Début avril 2015, Joffrey Bollée, le directeur de cabinet de Florian Philippot, dépose le nom « Les Patriotes ». Il justifie sa démarche dans un Tweet (5 mai 2015). « Bcp d'agitation pour rien. Le nom Les Patriotes n'a été déposé que pour protéger un nom que l'on utilise déjà » avec le réseau social du FN, lespatriotes.net.

« Des nouveaux statuts pour un nouvel élan »

L’intitulé du communiqué de presse du FN, daté du 12 juin, est significatif. Le Bureau politique du FN a fixé l’ordre du jour de « l’assemblée générale extraordinaire » convoquée début juillet. Il doit porter sur « la refondation des statuts du mouvement ». Ce projet sera soumis au vote des adhérents et leurs réponses connues aux alentours du 10 juillet.

Les nouveaux statuts du FN renforcent la « représentation des élus locaux et nationaux (en créant notamment un Conseil des élus locaux), favorisent la démocratie interne (en prévoyant une procédure de référendum consultatif interne), assouplissent les conditions de candidature à la présidence du Front National, redéfinissent les organes directeurs du mouvement (notamment par la suppression du statut de ''président d’honneur'') et précisent leurs rôles respectifs. Enfin, et de manière plus générale, cette rénovation du mouvement mettra en adéquation son organisation interne avec la nouvelle dimension politique et électorale qu’il a prise ».

Parmi ces quelques lignes, celles concernant Jean-Marie Le Pen sont centrales. Et le résultat semble connu d'avance. En tout cas, c'est l'idée qu'on affiche au FN. Florian Philippot disait récemment que la « page est tournée depuis très longtemps pour les électeurs, sympathisants et adhérents du FN. La crise, pour nous, c’est du passé ». La disparition de la fonction de président d'honneur, créée pour un homme et pour la circonstance, paraît évidente.

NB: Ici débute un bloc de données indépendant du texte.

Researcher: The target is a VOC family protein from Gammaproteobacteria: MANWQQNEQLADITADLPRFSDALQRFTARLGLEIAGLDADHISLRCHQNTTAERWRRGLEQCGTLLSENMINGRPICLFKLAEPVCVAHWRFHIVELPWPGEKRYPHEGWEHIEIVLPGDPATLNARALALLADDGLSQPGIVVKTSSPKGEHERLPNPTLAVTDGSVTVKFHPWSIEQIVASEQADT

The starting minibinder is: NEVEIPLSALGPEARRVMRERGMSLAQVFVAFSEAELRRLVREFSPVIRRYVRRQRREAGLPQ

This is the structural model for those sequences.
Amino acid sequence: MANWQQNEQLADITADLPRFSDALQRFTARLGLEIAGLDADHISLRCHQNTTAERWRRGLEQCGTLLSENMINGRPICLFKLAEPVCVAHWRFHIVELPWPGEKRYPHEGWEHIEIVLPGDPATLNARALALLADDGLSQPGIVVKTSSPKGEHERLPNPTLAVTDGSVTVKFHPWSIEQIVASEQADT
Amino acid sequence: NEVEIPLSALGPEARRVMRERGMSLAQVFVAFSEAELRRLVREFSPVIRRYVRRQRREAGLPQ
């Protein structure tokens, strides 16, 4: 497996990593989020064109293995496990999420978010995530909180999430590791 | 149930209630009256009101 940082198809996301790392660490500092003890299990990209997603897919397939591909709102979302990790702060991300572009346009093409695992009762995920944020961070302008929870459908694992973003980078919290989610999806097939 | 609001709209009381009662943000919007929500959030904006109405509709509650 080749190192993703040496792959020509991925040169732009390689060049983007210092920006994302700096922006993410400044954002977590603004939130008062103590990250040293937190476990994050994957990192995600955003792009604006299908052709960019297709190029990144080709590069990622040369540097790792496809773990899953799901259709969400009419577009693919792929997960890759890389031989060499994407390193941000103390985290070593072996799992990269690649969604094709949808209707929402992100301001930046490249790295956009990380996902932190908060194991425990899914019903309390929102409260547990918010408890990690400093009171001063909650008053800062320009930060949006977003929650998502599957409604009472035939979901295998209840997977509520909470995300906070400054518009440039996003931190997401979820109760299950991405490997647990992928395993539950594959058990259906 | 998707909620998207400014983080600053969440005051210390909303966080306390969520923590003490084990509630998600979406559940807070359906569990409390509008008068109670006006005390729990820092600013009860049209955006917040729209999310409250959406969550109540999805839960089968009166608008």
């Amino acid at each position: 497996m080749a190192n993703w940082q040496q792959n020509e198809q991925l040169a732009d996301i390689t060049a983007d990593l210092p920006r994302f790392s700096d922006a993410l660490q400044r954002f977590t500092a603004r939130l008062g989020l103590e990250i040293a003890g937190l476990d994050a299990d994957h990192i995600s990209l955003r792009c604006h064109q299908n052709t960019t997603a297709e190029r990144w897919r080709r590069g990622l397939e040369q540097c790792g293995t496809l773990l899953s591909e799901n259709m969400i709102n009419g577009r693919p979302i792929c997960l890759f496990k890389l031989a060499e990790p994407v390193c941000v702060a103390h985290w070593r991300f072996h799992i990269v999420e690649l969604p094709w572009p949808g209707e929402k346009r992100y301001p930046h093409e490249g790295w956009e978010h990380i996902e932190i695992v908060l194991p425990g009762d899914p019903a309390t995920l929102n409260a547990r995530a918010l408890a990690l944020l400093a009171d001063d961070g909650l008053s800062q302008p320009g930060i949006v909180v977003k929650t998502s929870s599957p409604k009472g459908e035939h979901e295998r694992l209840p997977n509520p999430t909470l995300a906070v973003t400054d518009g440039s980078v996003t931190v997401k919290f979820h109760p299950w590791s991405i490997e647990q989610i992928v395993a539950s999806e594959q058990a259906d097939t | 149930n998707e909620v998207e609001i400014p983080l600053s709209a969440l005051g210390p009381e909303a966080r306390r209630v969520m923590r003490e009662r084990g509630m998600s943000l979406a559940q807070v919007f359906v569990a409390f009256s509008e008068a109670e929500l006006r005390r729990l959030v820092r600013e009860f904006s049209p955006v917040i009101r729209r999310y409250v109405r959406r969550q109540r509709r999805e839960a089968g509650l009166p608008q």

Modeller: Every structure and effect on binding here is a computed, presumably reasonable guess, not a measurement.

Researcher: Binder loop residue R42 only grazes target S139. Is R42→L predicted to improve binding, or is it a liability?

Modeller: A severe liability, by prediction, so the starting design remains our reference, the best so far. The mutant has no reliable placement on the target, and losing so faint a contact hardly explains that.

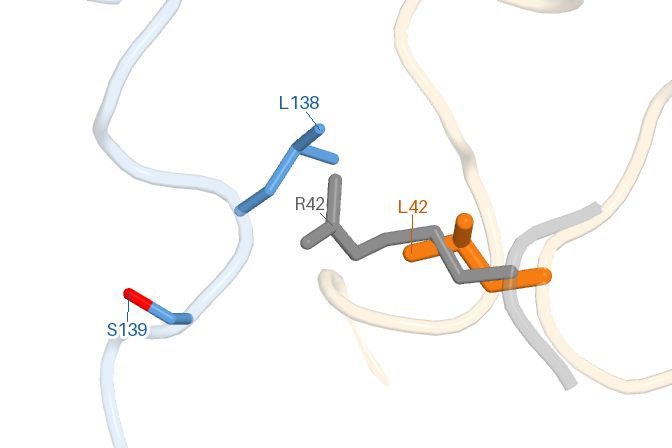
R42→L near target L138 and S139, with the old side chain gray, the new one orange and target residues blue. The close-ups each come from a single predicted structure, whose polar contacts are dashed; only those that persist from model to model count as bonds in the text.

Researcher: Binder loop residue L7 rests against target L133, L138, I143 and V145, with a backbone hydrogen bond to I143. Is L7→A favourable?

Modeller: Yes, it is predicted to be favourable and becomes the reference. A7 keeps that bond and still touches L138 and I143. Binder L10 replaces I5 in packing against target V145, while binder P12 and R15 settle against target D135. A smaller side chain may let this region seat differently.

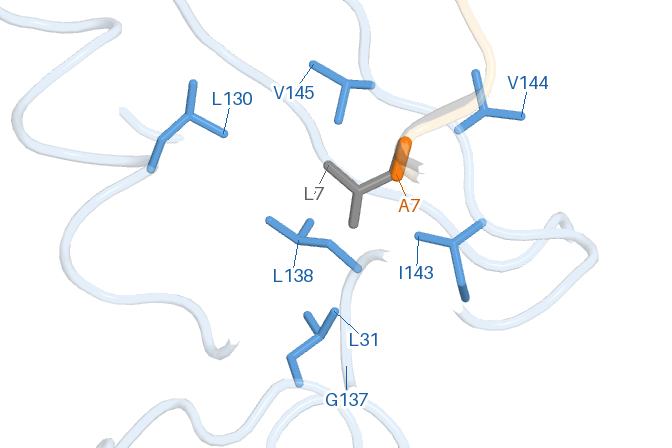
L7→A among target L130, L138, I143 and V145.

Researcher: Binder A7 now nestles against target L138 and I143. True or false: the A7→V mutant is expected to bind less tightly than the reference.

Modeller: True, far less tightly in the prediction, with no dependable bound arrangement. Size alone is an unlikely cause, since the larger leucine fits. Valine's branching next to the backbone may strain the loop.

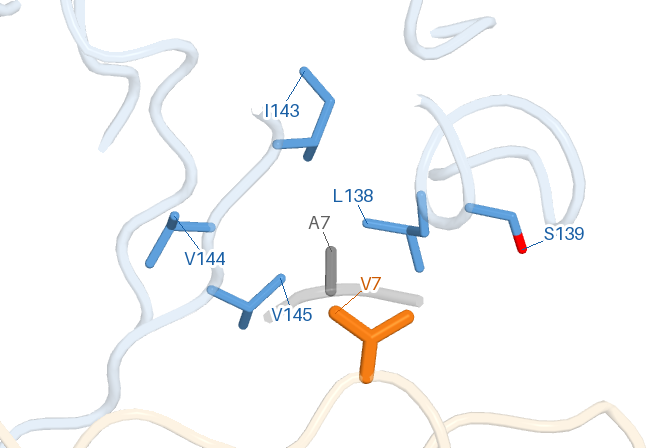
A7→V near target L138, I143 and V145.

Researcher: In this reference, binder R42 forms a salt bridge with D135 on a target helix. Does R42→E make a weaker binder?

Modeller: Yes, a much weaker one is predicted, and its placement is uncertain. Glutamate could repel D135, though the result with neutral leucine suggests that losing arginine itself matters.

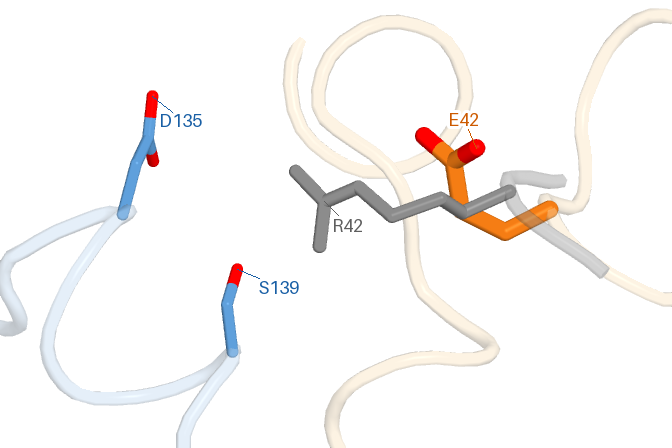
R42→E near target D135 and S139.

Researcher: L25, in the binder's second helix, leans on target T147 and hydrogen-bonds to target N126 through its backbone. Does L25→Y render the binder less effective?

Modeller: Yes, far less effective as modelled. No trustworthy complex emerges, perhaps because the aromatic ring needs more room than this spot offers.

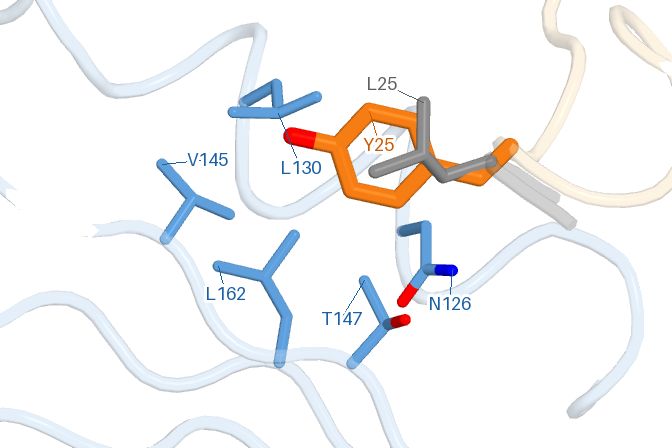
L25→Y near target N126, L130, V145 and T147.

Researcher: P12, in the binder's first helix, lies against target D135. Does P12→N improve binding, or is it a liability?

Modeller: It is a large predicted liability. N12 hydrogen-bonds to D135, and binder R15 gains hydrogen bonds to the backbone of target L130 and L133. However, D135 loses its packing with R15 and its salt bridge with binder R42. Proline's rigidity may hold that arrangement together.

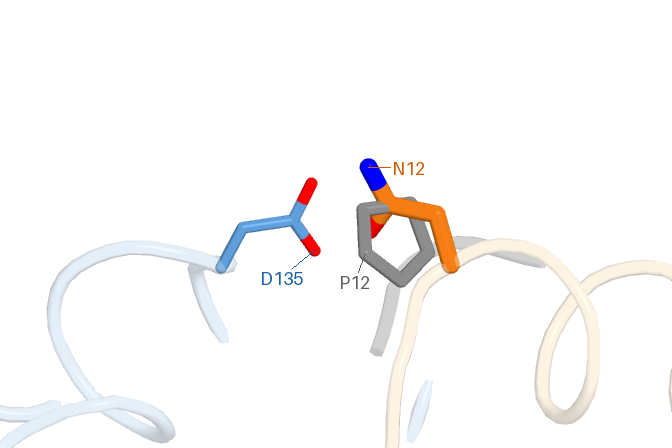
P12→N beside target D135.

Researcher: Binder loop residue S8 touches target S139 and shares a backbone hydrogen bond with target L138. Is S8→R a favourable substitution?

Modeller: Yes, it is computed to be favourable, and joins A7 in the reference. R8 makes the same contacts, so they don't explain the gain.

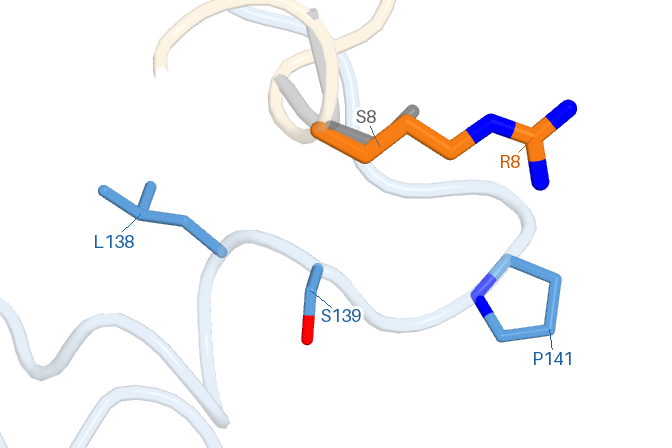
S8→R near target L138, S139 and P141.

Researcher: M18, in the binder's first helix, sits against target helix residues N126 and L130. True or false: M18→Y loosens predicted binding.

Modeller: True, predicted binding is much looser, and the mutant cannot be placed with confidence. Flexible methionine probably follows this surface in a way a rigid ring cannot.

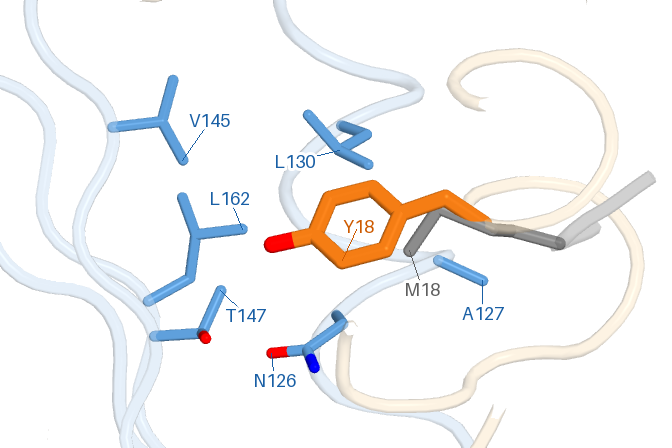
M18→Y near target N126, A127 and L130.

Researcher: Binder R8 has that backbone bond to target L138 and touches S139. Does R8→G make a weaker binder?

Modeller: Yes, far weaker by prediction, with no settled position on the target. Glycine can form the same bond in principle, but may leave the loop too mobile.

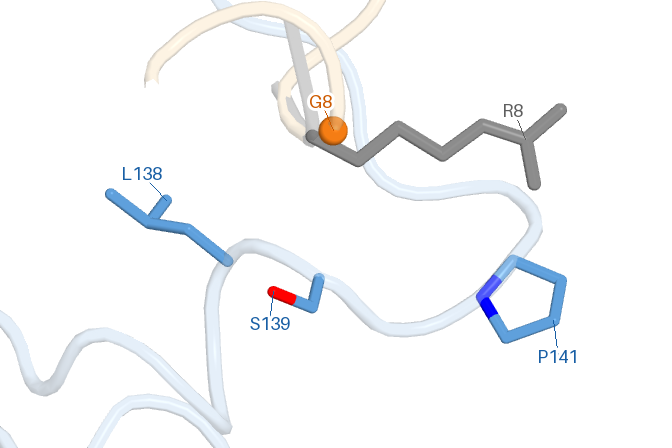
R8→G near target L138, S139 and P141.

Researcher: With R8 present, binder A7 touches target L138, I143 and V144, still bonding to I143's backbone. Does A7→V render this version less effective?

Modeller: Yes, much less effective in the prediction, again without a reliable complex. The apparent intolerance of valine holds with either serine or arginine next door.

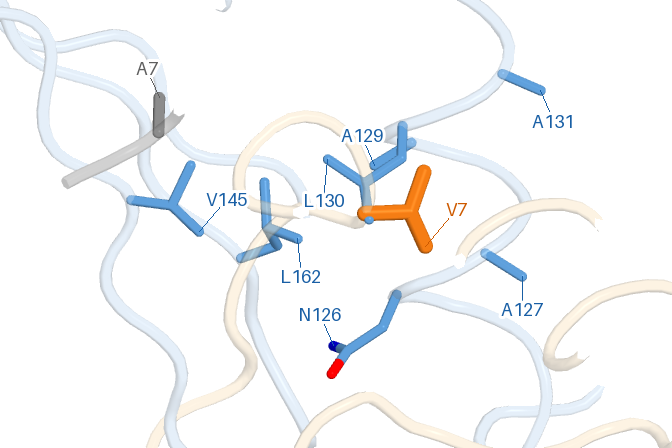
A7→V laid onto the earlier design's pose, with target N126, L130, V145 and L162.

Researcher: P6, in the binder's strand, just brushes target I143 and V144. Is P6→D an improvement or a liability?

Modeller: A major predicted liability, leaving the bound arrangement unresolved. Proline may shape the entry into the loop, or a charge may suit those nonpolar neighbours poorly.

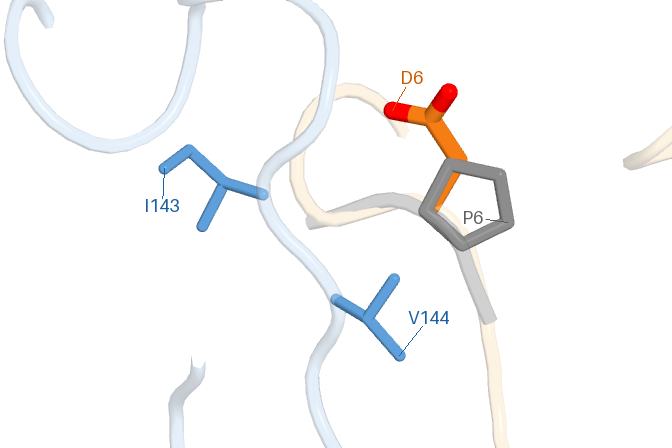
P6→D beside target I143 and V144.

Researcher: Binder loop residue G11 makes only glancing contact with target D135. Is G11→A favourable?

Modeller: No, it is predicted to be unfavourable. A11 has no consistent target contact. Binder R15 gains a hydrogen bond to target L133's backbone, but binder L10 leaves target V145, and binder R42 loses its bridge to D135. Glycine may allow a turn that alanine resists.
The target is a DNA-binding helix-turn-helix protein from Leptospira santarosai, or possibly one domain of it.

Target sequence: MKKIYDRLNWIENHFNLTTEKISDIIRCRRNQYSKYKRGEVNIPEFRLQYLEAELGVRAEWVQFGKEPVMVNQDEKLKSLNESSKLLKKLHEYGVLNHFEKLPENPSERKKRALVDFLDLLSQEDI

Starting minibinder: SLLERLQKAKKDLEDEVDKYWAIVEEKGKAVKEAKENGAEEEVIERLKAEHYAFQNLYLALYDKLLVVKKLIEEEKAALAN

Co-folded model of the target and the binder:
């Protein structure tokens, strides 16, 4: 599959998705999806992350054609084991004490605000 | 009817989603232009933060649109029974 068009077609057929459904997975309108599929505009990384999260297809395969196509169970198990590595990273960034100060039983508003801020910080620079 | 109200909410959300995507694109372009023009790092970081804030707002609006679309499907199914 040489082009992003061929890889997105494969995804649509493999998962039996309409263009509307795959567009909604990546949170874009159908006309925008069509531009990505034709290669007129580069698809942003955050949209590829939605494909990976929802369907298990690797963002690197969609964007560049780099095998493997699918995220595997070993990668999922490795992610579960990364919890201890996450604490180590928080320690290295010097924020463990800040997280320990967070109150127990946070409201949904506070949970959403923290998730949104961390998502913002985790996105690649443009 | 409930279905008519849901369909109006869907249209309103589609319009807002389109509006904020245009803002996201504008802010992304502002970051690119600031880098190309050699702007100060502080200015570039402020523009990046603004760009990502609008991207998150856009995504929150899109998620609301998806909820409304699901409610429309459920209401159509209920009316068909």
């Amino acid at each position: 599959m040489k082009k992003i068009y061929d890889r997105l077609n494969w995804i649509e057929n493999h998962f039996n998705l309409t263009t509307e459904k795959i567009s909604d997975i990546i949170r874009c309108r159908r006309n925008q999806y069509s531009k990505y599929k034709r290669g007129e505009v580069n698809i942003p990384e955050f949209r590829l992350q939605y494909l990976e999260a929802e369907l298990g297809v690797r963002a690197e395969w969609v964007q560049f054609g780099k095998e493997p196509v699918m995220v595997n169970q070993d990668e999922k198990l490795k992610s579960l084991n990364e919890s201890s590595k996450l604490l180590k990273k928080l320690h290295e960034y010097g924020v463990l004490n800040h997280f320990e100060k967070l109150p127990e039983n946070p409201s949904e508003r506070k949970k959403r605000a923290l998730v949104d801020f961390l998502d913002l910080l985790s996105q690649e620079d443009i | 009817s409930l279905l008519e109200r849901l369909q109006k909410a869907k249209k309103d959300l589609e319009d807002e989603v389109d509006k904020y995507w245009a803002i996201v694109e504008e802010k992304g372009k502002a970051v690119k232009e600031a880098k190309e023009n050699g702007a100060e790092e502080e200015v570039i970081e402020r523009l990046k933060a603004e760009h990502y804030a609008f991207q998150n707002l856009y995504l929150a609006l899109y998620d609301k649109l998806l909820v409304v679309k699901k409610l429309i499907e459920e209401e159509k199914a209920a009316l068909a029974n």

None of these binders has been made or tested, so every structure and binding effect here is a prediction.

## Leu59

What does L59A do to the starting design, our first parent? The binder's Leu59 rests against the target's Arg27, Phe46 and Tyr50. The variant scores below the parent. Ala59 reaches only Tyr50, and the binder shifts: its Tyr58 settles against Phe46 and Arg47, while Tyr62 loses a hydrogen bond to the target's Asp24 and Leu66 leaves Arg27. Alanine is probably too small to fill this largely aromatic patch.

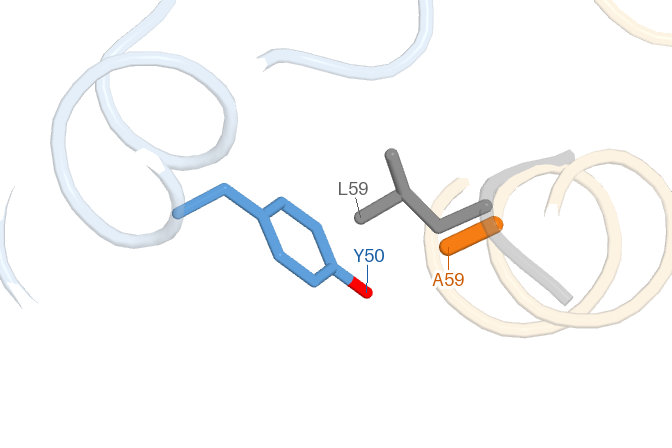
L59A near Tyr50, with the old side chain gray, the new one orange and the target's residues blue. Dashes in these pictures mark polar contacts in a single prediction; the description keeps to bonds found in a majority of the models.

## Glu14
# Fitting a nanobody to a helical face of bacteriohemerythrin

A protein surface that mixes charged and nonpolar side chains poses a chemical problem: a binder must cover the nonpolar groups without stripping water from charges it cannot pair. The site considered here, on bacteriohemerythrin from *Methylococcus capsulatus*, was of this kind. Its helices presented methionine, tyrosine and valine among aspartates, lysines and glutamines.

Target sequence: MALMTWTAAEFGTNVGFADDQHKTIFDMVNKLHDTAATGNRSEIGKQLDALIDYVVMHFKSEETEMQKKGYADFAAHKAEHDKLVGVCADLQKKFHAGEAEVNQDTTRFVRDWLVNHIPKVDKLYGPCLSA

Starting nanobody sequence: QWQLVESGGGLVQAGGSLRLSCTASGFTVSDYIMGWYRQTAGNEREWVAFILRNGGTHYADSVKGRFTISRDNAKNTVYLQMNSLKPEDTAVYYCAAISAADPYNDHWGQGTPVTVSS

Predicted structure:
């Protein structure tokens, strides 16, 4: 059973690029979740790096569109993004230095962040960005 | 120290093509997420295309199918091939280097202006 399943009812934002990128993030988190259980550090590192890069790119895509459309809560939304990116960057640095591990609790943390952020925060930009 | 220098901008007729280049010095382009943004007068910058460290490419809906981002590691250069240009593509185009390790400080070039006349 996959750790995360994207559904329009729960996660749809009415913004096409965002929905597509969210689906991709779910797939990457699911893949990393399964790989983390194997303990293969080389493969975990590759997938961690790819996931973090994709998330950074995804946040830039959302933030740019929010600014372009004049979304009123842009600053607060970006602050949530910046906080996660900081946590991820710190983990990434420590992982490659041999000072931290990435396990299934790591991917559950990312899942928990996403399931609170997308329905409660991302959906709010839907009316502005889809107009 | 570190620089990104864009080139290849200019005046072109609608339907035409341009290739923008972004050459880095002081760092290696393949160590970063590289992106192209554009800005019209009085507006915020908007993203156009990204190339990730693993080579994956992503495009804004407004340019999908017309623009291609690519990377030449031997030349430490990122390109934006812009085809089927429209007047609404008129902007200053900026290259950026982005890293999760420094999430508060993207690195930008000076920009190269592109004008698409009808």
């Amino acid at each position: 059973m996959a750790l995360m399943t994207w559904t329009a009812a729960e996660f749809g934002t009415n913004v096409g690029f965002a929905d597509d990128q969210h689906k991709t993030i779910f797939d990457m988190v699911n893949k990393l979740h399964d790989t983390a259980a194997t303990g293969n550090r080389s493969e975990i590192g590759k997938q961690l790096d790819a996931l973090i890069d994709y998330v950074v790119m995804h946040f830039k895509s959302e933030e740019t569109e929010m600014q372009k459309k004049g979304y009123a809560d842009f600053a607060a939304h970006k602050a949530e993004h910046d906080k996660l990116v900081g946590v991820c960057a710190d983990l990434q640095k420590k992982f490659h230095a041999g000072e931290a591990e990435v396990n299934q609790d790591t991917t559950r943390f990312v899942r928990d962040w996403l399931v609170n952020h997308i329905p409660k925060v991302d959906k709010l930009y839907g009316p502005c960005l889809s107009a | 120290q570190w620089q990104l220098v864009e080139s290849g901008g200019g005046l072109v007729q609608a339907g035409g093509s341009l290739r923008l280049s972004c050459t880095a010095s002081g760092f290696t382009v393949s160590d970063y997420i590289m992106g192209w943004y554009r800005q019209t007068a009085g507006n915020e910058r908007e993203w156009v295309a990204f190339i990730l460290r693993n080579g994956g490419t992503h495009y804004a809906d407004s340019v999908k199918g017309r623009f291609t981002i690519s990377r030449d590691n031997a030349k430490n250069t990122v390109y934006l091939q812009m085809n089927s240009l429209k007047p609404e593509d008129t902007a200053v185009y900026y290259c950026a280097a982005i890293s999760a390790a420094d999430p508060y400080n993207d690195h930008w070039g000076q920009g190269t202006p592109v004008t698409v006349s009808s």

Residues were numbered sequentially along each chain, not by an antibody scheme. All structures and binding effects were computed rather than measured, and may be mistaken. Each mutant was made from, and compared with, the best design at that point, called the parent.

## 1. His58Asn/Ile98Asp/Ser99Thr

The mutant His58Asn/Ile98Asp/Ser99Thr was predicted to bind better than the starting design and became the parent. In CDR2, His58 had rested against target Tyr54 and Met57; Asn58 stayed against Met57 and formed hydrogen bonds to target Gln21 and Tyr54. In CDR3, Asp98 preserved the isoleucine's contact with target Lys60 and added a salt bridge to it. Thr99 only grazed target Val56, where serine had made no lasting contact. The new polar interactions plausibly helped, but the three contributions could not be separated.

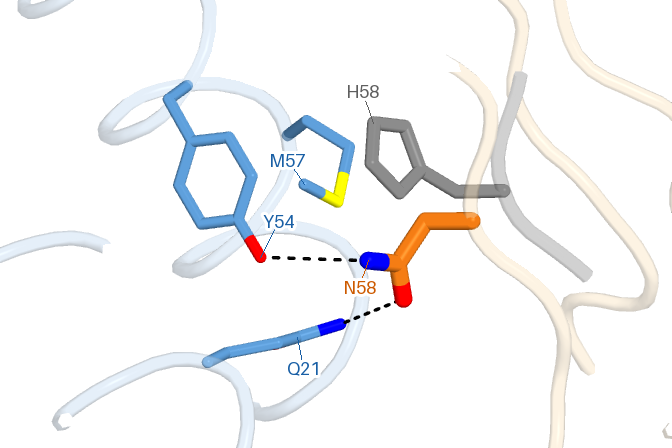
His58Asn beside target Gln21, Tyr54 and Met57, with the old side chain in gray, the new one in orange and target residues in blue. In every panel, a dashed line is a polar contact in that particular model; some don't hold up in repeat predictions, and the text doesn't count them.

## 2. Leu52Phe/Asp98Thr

Le 14 juin 2015, Marine Le Pen déclare sur BFMTV qu'elle est « en train d'écrire le prochain chapitre de l'histoire du Front national qui, (elle) l'espère, sera victorieux ! ». Deux jours plus tard, le groupe FN est créé au Parlement européen... sans Jean-Marie Le Pen. La mise à mort politique du lepénisme a été, certes, progressive. Elle s'approche, aujourd'hui, de l'étape ultime.

Cela fait un bon moment que Jean-Marie Le Pen se dit totalement opposé au changement de nom du FN, conscient de la portée d'une telle mesure. Aujourd'hui, cette décision mettrait à mal quatre décennies d’histoire et achèverait, en quelque sorte, le ripolinage du FN. Reste à insister sur une question de sémantique. Mises à part quelques contextualisations et changements stratégiques sur le plan du positionnement politique, le marinisme équivaut au lepénisme. Seul le nom change.